闻他此言,不管是苏伶婉,还是垂头在侧的元宝皆是一凛!
其中,苏伶婉有些不相信自己的耳朵,一脸震惊的问着他:“你说齐王?”
“是秦王萧慕云没错!我原本还想着,不管他是生是死,都不再去管他,却不想……”萧玄宸讪然冷笑了下,缓缓站起身来,他眼底的光,渐渐变得冰冷而嗜血:“既然他要找死,那我便只能成全他了!”

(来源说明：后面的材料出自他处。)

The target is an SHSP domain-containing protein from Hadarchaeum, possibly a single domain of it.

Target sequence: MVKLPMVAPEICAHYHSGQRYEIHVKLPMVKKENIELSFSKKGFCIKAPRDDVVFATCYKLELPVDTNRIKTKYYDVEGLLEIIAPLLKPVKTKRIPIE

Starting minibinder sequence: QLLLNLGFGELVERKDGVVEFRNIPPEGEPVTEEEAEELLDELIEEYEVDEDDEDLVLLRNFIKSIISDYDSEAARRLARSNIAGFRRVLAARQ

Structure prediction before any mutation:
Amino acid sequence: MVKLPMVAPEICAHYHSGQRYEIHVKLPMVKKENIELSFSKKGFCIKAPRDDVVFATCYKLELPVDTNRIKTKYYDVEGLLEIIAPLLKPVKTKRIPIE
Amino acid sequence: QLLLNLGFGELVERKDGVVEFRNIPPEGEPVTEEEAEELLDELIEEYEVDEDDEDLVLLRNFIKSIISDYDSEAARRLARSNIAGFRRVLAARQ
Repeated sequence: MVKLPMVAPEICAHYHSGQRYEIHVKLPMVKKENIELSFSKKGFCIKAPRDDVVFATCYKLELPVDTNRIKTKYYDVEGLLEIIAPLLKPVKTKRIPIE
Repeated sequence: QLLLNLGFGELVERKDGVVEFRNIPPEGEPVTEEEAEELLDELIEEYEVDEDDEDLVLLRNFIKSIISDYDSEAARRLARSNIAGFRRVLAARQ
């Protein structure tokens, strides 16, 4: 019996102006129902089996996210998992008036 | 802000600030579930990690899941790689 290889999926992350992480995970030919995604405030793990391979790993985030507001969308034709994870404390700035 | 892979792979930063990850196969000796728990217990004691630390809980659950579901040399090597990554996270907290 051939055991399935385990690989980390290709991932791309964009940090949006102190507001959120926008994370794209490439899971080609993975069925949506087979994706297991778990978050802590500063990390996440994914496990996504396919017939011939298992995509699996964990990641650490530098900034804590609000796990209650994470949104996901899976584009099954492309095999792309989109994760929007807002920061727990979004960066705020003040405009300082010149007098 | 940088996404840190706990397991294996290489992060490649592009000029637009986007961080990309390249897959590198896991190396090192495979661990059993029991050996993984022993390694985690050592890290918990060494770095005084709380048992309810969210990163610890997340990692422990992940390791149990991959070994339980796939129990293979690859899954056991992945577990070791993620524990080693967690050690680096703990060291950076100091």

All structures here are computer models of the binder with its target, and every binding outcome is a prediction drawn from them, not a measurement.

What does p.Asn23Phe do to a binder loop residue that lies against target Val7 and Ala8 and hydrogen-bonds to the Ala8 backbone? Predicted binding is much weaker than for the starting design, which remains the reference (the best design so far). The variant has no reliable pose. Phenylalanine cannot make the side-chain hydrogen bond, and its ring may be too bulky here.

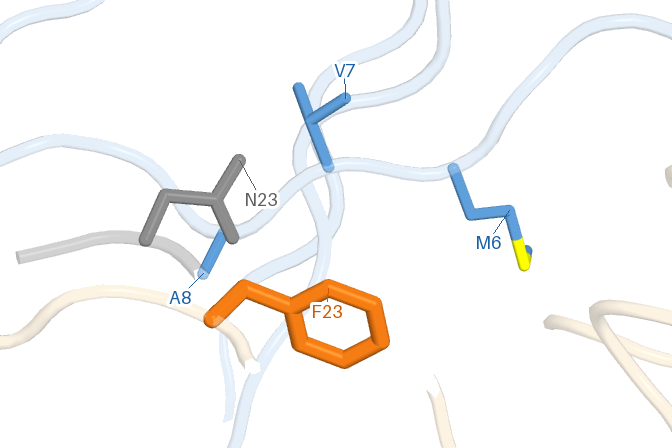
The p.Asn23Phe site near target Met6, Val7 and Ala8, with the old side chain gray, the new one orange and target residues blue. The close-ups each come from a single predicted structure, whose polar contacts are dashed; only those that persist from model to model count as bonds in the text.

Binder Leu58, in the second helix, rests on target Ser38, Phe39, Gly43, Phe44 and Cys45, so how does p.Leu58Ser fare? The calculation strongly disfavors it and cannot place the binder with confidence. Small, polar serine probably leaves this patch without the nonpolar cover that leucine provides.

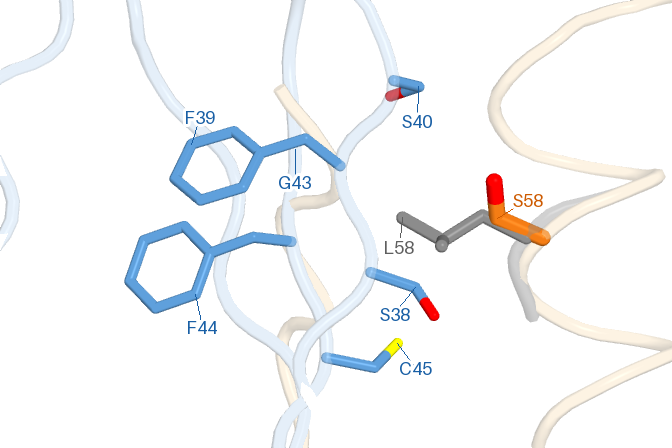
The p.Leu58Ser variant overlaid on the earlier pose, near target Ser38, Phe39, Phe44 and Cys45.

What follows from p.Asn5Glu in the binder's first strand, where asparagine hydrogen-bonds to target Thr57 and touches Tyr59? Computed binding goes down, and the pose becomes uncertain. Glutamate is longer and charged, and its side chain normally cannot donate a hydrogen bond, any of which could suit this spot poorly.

苏伶婉听他这么说,不禁紧锁着眉头,用力咬住了自己的唇角。
她虽然一早就猜测到,萧慕云有可能还活着,也曾求萧玄宸,从此放他一条生路!
可是,谁成想想,再次听到他的名字,竟然是因为他起兵造反,成了乱臣贼子!
说她男人性情暴虐,触怒了上苍,以致于天灾连连,百姓流离失所,苦不堪言?
这两年大周,一直都在闹水患,今年除了了水患,在遂西更是发生了地动和瘟疫。
这些,本是天灾,跟萧玄宸的性情,哪里有半点的关系?
真是,神他么的强盗逻辑!
“元宝”
在苏伶婉暗暗在心里,为萧玄宸打抱不平之时,沉默了片刻的萧玄宸,转而对元宝吩咐道:“马上去传苏少卿,朕要立即调集兵马,亲自前往遂西!”